I think there is an element of luck in having someone with the right experience to hand, yes. I am in a similar position, with the stats not being quite the straightforward ones I'd hoped to use, and everyone in the dept has been asked for advice. At the end of the day, I'm doing an analysis that feels to me to be the best fit for my data, my supervisors are on board with it, and they've advised me to write my decisions/justification into the chapter, and to be prepared to answer questions about alternative approaches at viva.
Thanks Chickpea. It does sound similar. I'm happy and keen to learn the approach - I've really enjoyed understanding why it is suitable for my data etc - it was me who realised I needed to use it and sort of had to persuade one of my sups about why it was necessary. So I have no qualms about defending the approach and writing a strong justification for it vs alternatives. I just feel a bit worried I suppose, having met with the new sup who was specifically asked to join for support with this, and then he says in the meeting that he actually isn't 100% sure of whether we've done it right (not whether it is the appropriate method but whether we're actually doing it right in the software), and why don't I just do a simpler approach (even though the simpler approach doesn't reflect the data structure and would violate a major assumption!). I was a bit shocked I guess. And I'm wondering who I could talk to. I guess it is just luck if I get to talk to someone in my department who knows someone else who is more skilled in using the approach...
It sounds like you have a really good handle on why the technique is suitable, but just need some help implementing it.
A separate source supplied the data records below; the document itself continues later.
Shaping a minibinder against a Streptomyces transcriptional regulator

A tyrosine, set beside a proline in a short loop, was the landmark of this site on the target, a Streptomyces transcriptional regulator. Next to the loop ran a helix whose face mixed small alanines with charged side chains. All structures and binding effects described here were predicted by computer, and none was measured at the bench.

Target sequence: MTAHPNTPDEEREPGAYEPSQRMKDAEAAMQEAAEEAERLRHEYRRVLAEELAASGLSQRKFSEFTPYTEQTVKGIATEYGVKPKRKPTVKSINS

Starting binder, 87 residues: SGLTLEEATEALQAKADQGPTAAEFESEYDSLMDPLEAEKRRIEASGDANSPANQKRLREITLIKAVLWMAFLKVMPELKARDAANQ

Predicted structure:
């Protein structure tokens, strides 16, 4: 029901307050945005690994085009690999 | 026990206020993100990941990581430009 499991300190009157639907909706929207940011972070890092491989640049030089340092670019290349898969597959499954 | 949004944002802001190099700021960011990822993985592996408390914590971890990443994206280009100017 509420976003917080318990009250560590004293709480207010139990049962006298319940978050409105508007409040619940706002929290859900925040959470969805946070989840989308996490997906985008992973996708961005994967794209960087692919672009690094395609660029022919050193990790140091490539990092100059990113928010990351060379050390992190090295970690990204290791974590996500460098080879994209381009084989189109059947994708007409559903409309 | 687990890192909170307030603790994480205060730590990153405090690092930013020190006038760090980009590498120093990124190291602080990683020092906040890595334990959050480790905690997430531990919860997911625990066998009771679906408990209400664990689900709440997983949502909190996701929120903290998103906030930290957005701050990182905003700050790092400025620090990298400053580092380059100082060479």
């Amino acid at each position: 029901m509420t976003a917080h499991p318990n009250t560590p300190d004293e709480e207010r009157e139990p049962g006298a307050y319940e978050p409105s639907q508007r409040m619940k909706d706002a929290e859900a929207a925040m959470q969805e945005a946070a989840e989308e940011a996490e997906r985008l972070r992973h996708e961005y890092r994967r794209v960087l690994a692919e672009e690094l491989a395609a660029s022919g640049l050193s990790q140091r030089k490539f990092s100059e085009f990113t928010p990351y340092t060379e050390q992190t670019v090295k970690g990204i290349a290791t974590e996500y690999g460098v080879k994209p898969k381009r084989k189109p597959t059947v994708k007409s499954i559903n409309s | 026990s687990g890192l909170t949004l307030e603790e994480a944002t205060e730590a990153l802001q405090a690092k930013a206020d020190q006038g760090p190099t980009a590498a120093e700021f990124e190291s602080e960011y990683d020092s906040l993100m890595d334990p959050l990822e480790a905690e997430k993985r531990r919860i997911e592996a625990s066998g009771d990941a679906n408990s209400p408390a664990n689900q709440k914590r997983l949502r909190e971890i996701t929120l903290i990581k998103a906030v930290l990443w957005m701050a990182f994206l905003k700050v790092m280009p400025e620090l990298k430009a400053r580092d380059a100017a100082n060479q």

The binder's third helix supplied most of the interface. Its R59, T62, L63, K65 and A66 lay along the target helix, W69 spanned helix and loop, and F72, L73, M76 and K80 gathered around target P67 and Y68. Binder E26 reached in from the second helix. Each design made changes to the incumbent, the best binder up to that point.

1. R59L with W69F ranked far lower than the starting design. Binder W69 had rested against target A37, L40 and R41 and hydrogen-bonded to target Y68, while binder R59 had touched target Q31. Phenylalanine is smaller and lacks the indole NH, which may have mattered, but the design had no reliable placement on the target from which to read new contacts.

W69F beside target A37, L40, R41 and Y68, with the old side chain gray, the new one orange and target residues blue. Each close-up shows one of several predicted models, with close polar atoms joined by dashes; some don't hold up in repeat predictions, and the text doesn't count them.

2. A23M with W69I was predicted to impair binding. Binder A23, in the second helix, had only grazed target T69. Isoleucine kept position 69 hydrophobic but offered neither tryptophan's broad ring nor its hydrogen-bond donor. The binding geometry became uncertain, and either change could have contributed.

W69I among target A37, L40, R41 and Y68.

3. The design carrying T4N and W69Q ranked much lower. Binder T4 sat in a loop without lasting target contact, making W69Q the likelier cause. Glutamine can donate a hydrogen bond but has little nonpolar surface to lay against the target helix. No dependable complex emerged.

That said, if you plan to get a statistician involved, I'd do it at an early stage as is possible. I've been the person people have come to at the end of a process to 'check their work' and it's very frustrating on both sides if something was flawed at the outset and the whole thing is wrong. I don't think you'd fall into that trap as you're taking a considered approach, but as a general rule I'd say the sooner the better for statistician involvement.
Does your department/faculty have any kind of central data/analysis support unit. Some places have regular drop in sessions for scenarios like this.
Thanks Hazy Jane! I've just found out that we can get statistical advice from the biostats dept! I have to send an email detailing my scenario and what I need the support with and they should hook me up for a session with someone.
Now I have another question... I guess the best way to be with my supervisor is transparent about what I want to do... (go talk to someone else). I am now worried that he will not take it well that I want to chat to someone else. Any advice on that front?
I got some stats advice during my Phd. I think I just said to my supervisor that's I had the opportunity to speak to a statistician so I had done it. I never looked at it like I was going because they didn't know what they were doing, I viewed it as being fur my benefit. Maybe sell it these terms?
Thanks Teaddict. It's more a matter of someone checking the R code really. I've attended workshops, read and done so many tutorials etc that I'm stuffed with knowledge on the approach. Just need a person who actually uses it and is skilled enough to be able to map their statistical knowledge on to a different research area to say, "yes, what you've done is right", or "no, you need to change that, otherwise...". Hoping I'll find someone at uni at the drop in thing. Otherwise, asking an external statistician would basically achieve the same function but at a cost.